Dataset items
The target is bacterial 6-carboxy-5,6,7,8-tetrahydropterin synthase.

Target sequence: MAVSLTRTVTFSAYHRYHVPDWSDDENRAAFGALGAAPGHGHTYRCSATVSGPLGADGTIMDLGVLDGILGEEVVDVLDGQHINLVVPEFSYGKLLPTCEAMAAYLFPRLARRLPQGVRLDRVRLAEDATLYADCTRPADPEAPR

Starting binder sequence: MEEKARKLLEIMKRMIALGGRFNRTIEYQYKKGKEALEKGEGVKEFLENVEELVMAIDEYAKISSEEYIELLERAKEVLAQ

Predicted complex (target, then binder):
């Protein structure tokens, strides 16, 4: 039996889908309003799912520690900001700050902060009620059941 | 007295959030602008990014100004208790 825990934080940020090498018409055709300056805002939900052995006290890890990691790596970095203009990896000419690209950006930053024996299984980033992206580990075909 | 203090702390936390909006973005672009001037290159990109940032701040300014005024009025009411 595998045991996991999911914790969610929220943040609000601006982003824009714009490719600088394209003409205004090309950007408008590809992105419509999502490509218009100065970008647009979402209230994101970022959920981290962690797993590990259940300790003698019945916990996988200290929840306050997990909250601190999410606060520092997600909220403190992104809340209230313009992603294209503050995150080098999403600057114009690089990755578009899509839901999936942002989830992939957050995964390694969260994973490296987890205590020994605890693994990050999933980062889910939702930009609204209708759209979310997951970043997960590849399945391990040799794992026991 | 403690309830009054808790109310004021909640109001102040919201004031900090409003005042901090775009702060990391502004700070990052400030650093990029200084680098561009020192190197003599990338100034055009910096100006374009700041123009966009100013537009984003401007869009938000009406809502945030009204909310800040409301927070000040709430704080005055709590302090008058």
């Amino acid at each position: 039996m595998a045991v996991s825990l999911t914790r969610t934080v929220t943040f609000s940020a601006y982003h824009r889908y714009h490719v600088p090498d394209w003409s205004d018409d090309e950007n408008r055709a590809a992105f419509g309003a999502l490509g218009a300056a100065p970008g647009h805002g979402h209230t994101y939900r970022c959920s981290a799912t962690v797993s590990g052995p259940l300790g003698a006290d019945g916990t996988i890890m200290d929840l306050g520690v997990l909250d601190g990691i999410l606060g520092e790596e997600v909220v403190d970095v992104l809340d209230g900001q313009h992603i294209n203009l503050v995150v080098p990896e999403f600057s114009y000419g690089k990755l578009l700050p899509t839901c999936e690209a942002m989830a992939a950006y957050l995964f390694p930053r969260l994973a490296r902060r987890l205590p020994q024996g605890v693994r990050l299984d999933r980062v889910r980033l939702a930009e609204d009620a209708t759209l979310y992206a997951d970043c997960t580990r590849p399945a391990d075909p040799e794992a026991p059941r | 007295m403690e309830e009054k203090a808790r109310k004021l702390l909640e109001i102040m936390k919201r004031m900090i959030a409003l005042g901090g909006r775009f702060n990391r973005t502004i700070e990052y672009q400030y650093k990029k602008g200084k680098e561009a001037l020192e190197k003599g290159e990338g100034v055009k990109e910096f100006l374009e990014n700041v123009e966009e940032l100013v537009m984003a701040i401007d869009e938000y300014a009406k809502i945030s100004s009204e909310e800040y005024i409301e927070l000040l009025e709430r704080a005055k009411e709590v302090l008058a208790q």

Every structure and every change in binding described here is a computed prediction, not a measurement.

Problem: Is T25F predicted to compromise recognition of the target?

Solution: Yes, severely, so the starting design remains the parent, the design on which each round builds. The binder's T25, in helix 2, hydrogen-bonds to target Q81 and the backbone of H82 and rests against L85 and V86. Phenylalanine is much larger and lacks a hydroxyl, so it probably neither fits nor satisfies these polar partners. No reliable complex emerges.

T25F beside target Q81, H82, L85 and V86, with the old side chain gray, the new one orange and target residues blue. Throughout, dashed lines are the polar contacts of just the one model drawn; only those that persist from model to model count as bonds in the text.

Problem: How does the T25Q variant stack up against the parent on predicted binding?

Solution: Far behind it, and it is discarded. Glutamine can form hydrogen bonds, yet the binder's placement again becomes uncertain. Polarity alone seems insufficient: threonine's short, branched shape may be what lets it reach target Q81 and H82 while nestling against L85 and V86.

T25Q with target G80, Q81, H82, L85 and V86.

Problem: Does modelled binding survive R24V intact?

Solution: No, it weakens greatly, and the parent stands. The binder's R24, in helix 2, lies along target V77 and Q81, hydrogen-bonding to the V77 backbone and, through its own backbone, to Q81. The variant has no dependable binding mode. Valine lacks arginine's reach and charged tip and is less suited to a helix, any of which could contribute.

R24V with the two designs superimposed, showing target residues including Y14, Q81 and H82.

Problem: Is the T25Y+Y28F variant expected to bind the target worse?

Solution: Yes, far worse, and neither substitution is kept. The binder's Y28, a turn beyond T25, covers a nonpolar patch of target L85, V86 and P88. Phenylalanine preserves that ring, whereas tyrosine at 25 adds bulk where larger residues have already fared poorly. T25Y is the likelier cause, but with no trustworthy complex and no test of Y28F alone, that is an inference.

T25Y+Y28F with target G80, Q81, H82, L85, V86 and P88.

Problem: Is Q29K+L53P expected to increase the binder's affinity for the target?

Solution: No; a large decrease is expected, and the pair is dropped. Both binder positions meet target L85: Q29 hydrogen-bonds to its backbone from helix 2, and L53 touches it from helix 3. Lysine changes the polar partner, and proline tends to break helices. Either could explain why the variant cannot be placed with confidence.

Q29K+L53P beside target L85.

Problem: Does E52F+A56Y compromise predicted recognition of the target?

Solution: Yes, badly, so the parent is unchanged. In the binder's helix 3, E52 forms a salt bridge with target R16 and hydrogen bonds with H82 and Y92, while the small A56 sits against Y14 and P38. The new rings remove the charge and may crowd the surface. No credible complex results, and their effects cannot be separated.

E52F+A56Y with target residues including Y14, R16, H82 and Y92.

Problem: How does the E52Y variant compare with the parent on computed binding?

---

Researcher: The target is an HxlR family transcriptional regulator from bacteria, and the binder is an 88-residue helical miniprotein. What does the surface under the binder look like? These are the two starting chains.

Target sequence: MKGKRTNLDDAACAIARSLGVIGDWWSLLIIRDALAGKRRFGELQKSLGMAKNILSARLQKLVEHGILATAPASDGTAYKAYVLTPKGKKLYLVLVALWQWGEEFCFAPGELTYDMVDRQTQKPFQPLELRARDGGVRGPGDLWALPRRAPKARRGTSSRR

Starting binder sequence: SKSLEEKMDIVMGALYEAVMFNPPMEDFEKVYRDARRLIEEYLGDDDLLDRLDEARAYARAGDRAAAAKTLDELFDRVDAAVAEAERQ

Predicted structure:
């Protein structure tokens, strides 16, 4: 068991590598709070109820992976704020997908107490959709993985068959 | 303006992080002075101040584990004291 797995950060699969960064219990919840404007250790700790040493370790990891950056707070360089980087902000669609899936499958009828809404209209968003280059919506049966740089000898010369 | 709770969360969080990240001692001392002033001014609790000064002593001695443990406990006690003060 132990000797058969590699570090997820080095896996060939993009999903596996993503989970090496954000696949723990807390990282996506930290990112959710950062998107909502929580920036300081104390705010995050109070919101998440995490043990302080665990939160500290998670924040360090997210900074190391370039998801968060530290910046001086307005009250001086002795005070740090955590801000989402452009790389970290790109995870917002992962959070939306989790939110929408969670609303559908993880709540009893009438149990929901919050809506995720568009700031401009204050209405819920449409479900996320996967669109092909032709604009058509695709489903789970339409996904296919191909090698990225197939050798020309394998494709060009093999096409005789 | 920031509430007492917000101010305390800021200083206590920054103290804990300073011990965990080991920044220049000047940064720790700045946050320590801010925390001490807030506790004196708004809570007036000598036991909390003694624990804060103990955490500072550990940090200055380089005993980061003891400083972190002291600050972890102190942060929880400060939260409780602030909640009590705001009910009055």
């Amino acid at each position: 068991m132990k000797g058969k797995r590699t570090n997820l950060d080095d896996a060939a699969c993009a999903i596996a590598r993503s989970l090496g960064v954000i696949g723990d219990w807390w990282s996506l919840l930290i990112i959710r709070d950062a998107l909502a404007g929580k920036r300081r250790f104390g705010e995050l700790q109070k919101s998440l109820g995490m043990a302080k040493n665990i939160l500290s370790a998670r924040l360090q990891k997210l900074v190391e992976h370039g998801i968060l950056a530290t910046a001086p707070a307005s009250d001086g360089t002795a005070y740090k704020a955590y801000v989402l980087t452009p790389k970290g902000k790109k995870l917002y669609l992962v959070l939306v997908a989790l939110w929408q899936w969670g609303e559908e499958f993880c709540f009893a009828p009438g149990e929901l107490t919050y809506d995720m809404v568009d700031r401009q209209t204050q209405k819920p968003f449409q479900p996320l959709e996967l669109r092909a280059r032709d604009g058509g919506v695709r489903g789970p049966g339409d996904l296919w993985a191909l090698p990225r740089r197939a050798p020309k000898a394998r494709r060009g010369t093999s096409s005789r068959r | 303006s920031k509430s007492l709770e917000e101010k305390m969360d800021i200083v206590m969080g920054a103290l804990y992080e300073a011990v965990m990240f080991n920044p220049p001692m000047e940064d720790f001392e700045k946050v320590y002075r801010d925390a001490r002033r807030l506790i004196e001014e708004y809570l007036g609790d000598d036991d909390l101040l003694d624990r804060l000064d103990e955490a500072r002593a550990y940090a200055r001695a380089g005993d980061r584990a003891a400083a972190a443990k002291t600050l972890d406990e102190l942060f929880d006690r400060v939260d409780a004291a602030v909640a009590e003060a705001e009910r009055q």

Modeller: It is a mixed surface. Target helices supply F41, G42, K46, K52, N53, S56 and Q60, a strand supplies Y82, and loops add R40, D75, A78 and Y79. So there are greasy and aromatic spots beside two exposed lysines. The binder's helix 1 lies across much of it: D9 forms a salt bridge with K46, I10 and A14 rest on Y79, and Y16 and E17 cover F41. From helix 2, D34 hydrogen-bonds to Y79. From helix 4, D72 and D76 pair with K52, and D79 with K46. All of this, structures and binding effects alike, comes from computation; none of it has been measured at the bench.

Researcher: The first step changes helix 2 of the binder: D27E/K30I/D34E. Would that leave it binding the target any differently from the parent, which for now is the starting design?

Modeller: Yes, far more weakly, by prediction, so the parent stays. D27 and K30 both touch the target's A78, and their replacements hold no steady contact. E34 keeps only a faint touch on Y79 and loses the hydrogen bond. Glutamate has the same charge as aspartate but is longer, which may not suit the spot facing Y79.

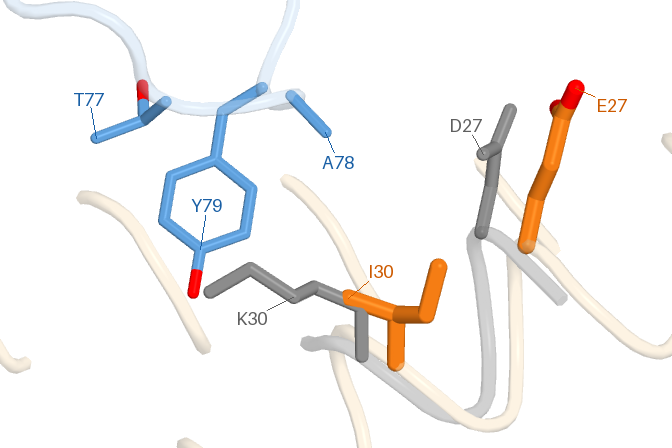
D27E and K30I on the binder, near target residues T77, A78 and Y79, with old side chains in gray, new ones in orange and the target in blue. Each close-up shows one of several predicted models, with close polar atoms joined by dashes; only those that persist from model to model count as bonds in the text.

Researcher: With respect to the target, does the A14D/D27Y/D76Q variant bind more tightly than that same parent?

*Directions for this task*: Reading through the records above, report each line in which the string "larger" is found.

*Answer to this task*:
Solution: Yes, severely, so the starting design remains the parent, the design on which each round builds. The binder's T25, in helix 2, hydrogen-bonds to target Q81 and the backbone of H82 and rests against L85 and V86. Phenylalanine is much larger and lacks a hydroxyl, so it probably neither fits nor satisfies these polar partners. No reliable complex emerges.
Solution: Yes, far worse, and neither substitution is kept. The binder's Y28, a turn beyond T25, covers a nonpolar patch of target L85, V86 and P88. Phenylalanine preserves that ring, whereas tyrosine at 25 adds bulk where larger residues have already fared poorly. T25Y is the likelier cause, but with no trustworthy complex and no test of Y28F alone, that is an inference.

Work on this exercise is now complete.